Working data

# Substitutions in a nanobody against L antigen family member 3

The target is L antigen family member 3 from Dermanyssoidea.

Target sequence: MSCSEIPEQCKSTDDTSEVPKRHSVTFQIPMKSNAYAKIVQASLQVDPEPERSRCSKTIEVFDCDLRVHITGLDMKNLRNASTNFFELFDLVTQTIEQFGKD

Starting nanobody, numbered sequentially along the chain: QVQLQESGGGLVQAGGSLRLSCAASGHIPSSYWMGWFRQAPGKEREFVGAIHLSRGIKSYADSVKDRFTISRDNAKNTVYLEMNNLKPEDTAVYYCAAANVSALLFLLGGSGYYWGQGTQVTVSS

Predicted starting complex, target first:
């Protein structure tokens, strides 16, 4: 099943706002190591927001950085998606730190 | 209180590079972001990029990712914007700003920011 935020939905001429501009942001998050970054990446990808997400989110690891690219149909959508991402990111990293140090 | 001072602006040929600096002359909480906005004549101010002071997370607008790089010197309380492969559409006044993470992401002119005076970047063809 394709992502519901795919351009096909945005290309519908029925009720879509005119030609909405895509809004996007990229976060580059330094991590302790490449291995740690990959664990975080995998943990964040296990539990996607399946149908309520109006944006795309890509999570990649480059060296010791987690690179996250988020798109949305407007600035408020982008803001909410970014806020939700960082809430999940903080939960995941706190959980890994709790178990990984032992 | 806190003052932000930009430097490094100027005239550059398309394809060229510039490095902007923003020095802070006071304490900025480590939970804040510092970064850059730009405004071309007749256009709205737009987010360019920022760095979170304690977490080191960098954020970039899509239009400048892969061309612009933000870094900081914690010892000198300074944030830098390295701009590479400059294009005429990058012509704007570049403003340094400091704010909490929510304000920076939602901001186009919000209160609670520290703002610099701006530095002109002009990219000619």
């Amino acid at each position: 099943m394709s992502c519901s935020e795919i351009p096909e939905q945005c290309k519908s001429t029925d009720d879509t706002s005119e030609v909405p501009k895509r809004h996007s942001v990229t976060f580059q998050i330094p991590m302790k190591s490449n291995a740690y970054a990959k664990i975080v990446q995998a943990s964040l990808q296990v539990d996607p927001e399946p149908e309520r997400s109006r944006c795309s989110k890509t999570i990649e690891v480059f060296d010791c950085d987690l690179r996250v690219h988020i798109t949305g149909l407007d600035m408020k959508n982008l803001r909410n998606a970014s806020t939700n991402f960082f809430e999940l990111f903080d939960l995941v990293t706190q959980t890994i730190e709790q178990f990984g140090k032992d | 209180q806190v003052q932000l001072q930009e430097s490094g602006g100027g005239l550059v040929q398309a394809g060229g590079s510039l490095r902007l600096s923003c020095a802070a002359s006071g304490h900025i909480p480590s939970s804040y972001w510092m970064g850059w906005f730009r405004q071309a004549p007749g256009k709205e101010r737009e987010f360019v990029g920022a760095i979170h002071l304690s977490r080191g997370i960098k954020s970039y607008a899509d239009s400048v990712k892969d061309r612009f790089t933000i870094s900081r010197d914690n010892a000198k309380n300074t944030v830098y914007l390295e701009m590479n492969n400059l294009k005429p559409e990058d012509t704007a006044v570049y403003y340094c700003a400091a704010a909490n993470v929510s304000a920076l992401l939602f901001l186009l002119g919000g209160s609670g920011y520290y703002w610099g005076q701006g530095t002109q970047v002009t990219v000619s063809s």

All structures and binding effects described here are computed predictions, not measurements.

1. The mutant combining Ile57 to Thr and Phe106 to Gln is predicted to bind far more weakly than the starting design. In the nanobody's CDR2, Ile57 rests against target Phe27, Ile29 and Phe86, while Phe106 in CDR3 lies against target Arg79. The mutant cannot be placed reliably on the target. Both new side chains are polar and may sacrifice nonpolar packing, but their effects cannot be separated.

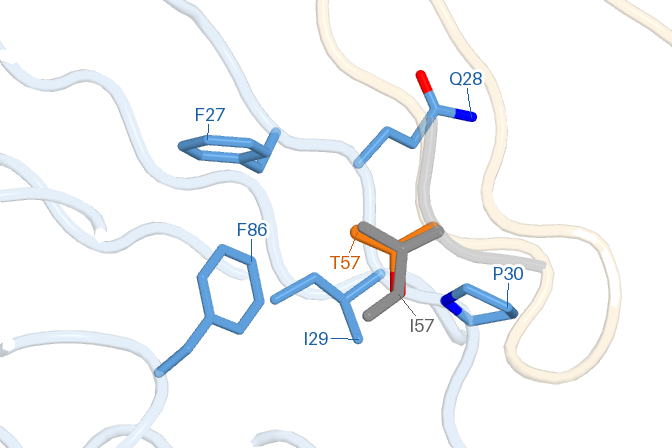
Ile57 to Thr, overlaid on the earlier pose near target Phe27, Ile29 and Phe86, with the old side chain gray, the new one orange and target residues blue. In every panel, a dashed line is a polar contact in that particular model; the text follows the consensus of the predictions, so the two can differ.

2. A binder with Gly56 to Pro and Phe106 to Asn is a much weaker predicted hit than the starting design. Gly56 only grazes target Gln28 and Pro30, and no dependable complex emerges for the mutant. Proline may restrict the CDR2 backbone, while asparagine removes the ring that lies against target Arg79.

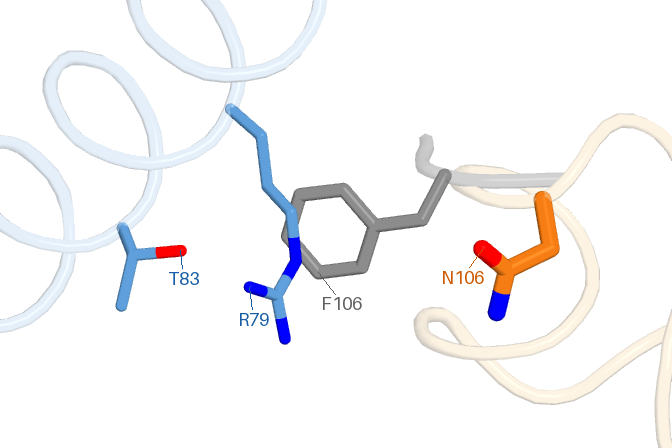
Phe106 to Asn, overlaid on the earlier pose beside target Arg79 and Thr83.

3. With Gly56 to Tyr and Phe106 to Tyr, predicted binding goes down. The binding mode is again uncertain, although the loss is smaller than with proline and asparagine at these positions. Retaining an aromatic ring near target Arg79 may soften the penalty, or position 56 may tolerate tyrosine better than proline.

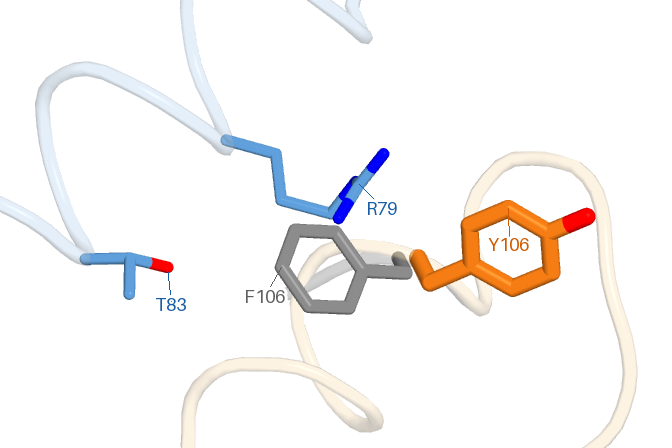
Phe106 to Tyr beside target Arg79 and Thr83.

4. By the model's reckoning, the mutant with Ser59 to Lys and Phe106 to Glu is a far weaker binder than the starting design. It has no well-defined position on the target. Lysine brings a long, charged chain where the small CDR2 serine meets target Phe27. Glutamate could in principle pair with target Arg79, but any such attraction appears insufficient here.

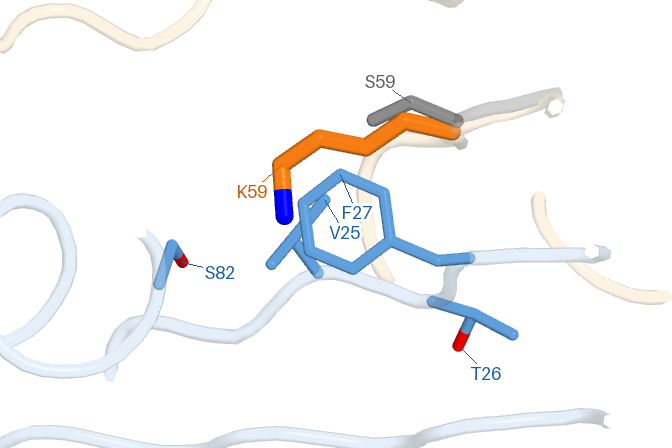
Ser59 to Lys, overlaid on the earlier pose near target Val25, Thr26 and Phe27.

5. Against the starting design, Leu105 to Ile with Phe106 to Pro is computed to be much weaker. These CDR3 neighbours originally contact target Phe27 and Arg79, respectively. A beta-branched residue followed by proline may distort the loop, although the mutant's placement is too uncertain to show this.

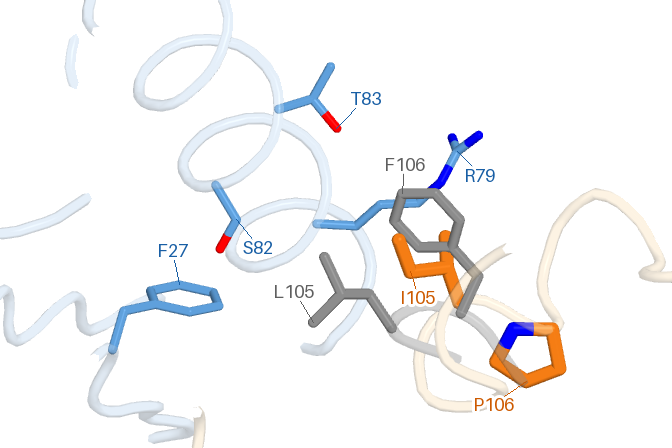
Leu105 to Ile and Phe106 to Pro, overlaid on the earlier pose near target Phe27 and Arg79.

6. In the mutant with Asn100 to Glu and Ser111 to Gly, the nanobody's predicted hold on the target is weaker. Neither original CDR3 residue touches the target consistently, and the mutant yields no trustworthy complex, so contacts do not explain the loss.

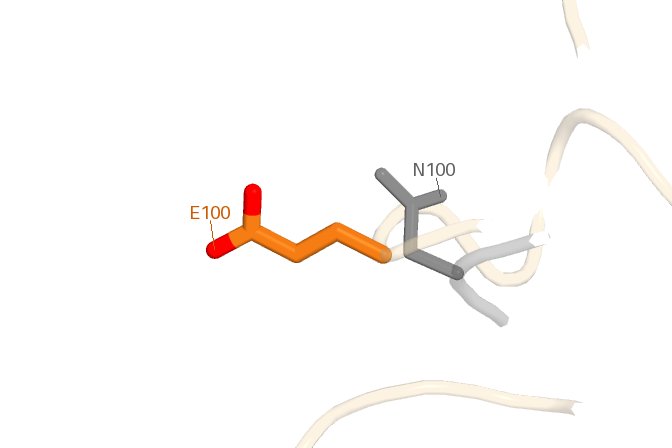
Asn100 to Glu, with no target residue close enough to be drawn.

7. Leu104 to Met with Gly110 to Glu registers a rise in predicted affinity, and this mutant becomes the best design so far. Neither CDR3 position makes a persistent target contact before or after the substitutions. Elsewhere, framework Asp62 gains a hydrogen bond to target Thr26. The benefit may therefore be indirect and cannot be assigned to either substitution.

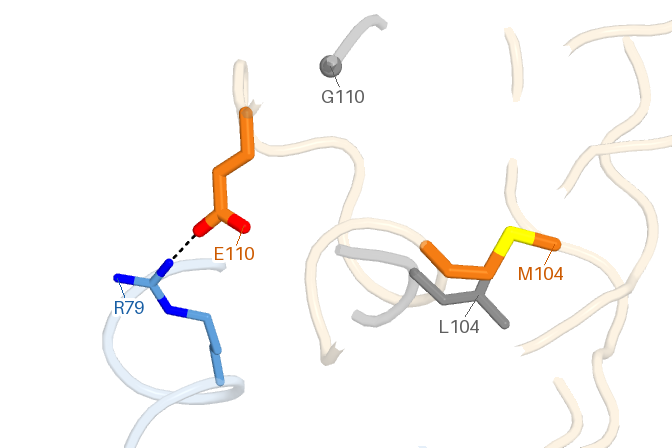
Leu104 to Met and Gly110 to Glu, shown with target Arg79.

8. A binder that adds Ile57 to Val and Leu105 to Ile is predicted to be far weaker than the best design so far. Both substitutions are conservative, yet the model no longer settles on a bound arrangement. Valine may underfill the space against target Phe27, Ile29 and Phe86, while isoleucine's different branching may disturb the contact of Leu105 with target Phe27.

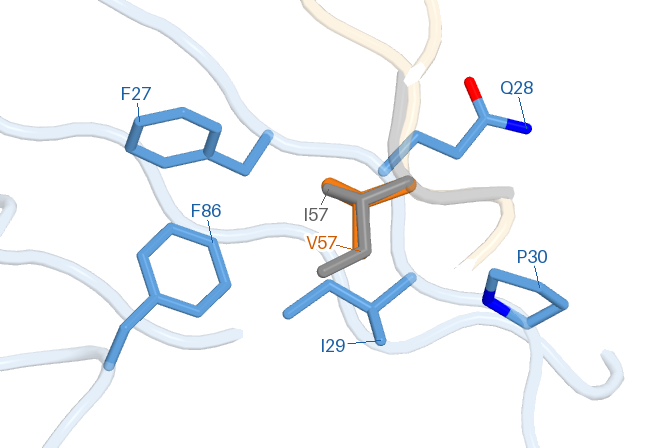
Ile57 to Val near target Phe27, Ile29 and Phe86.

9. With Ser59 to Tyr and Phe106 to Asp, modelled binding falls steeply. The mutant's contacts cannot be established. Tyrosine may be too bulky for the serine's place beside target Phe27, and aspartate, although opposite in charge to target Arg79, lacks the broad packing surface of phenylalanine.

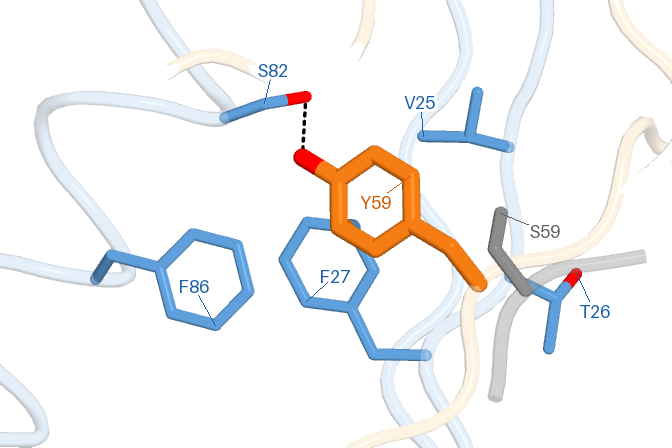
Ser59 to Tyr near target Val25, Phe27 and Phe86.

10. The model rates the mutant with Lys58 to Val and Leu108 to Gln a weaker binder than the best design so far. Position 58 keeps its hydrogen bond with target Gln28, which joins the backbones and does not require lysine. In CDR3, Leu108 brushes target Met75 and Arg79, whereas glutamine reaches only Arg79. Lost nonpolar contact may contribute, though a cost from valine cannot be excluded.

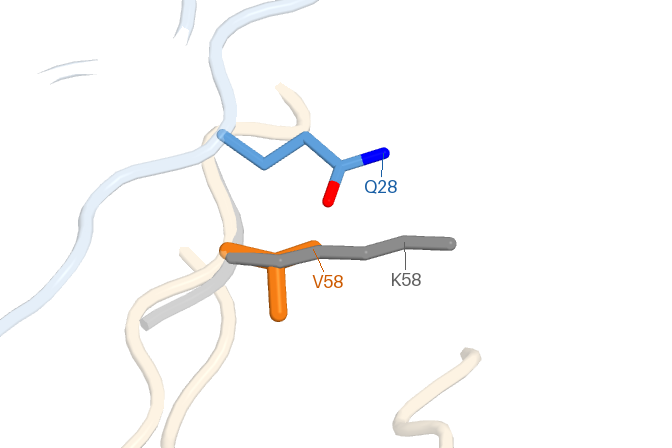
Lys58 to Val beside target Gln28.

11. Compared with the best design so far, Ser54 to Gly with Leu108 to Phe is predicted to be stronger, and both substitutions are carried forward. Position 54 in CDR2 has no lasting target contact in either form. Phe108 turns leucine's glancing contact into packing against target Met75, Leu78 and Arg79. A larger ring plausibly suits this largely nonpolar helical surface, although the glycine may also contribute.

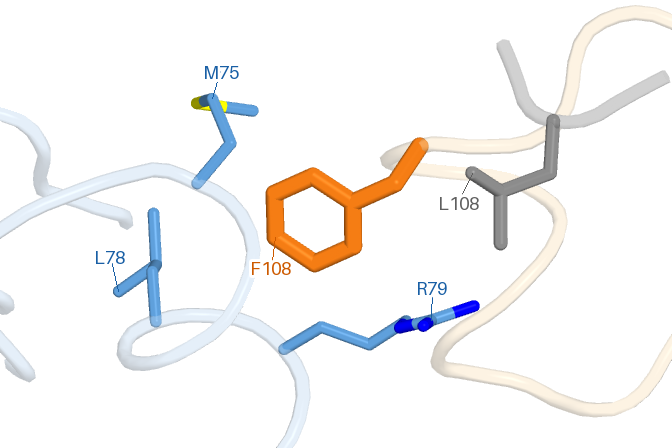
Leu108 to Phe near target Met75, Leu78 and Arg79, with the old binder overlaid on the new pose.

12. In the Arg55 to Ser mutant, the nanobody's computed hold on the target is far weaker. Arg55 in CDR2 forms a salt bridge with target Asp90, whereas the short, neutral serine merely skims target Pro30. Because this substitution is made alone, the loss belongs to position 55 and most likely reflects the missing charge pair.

Work to be completed
The answer should consist of the lines from the first line of the entries through the line with "Predicted starting complex, target", copied exactly.

Output
# Substitutions in a nanobody against L antigen family member 3

The target is L antigen family member 3 from Dermanyssoidea.

Target sequence: MSCSEIPEQCKSTDDTSEVPKRHSVTFQIPMKSNAYAKIVQASLQVDPEPERSRCSKTIEVFDCDLRVHITGLDMKNLRNASTNFFELFDLVTQTIEQFGKD

Starting nanobody, numbered sequentially along the chain: QVQLQESGGGLVQAGGSLRLSCAASGHIPSSYWMGWFRQAPGKEREFVGAIHLSRGIKSYADSVKDRFTISRDNAKNTVYLEMNNLKPEDTAVYYCAAANVSALLFLLGGSGYYWGQGTQVTVSS

Predicted starting complex, target first:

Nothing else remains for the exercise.